Get Out of That Pain

Tori Amos Interviewed by Joe Vallese

The musician on her new memoir, how the muses showed up to help her write about grief, and the power of creativity during pandemic times.

Tori Amos has been resisting--convention, authority, patriarchy, you name it--her entire life.

While most five-year-olds embarked on kindergarten to learn the virtues of sharing and tying their shoelaces, Amos, a prodigy who could perfectly recreate piano arrangements she heard, became the youngest student ever admitted to the music conservatory of the prestigious Peabody Institute. As her peers worked tirelessly at uniformity, Amos restlessly rejected the curriculum of dead white dudes, insisting instead on performing Jimi Hendrix and Led Zeppelin; by age eleven, she was expelled. And when other twenty-somethings residing in Washington, DC vied for coveted internships on the Hill, Amos received a crash course in Reagan-era political greed from behind a baby grand in a sceney hotel bar, churning out covers of "Send in the Clowns" and "Feelings" for tips as lobbyists and congressional staffers exchanged what Amos calls "liquid handshakes."

These were but a few of the unlikely steps on Amos's bumpy road to artistic freedom and empowerment, detailed in her timely new memoir Resistance: A Songwriter's Story of Hope, Change, and Courage (Atria Books).

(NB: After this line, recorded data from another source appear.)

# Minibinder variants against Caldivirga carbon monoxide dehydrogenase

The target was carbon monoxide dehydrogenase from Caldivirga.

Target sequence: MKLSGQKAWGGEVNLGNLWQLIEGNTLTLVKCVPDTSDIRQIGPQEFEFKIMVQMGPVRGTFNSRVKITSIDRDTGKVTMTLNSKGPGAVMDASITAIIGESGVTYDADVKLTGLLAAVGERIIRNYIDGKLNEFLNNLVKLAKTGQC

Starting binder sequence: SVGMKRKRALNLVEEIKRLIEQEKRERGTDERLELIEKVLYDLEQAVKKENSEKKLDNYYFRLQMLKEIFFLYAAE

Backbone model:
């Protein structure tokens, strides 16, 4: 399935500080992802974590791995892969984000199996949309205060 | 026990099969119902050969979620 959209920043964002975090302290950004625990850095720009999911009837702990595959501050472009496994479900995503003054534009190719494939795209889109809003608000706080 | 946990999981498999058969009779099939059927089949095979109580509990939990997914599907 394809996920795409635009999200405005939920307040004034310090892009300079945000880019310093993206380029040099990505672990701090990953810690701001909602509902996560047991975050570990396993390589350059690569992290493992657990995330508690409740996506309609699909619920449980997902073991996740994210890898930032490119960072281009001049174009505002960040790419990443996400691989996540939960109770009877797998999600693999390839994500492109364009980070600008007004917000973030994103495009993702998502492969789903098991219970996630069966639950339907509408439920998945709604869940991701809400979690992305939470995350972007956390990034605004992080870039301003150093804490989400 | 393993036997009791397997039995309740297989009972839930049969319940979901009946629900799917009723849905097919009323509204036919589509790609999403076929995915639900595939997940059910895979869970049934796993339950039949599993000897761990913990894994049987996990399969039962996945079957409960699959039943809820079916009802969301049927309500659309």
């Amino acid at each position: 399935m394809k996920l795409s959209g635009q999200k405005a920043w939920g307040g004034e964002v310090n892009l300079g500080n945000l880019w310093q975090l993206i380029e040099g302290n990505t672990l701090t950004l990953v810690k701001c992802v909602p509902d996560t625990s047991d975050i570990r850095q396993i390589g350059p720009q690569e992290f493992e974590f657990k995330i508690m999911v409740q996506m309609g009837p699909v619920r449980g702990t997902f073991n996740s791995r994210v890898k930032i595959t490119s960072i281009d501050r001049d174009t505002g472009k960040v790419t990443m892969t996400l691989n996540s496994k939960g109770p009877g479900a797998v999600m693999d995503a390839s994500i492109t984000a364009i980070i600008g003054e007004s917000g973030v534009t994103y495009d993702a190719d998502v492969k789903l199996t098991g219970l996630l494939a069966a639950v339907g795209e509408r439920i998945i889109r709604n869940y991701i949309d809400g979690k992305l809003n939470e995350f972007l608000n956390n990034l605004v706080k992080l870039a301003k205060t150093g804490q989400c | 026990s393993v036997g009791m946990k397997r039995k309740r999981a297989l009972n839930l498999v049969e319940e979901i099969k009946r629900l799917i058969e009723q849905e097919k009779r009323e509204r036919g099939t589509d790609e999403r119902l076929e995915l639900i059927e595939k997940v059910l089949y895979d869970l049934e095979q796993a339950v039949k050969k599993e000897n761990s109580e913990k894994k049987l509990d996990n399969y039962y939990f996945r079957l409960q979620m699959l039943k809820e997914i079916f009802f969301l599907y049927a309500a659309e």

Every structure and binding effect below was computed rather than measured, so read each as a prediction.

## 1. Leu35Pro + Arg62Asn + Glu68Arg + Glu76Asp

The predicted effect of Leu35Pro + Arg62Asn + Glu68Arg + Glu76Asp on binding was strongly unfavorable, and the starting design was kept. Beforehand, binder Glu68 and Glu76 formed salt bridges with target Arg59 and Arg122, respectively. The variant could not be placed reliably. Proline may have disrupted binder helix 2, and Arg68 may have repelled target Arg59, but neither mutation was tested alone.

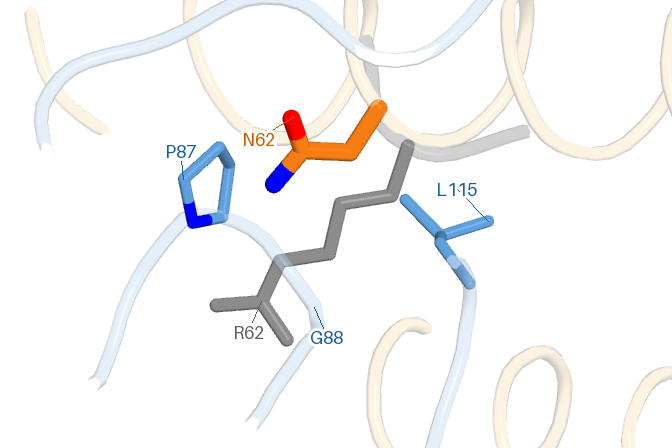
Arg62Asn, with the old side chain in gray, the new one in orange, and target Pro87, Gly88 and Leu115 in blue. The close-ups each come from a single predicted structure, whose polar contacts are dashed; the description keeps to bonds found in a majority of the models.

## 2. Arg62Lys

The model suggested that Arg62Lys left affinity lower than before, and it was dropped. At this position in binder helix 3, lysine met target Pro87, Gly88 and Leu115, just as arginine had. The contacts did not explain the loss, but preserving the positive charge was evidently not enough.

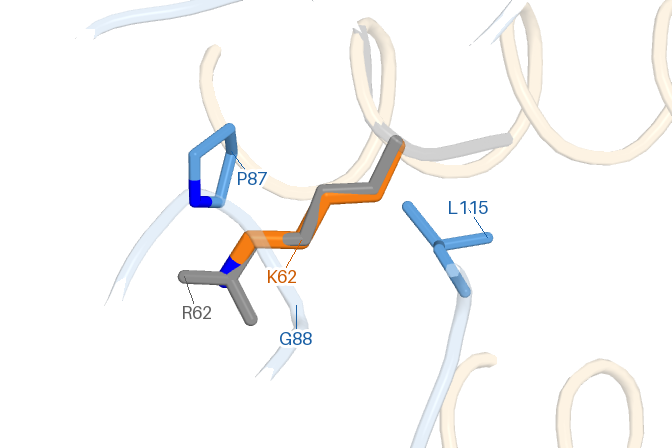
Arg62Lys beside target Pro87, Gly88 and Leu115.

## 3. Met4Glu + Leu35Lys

Amos, who tornadoed through the '90s' alterna-rock scene and tore up new ground with her startling, still-relevant (perhaps more than ever) debut album Little Earthquakes, has remained one of the recording industry's most prolific and inventive singer-songwriters. Over the course of three decades and fifteen albums, Amos has been unafraid to marry the personal and the political, crafting work that challenges patriarchal power structures all while flouting "radio-friendly" expectations.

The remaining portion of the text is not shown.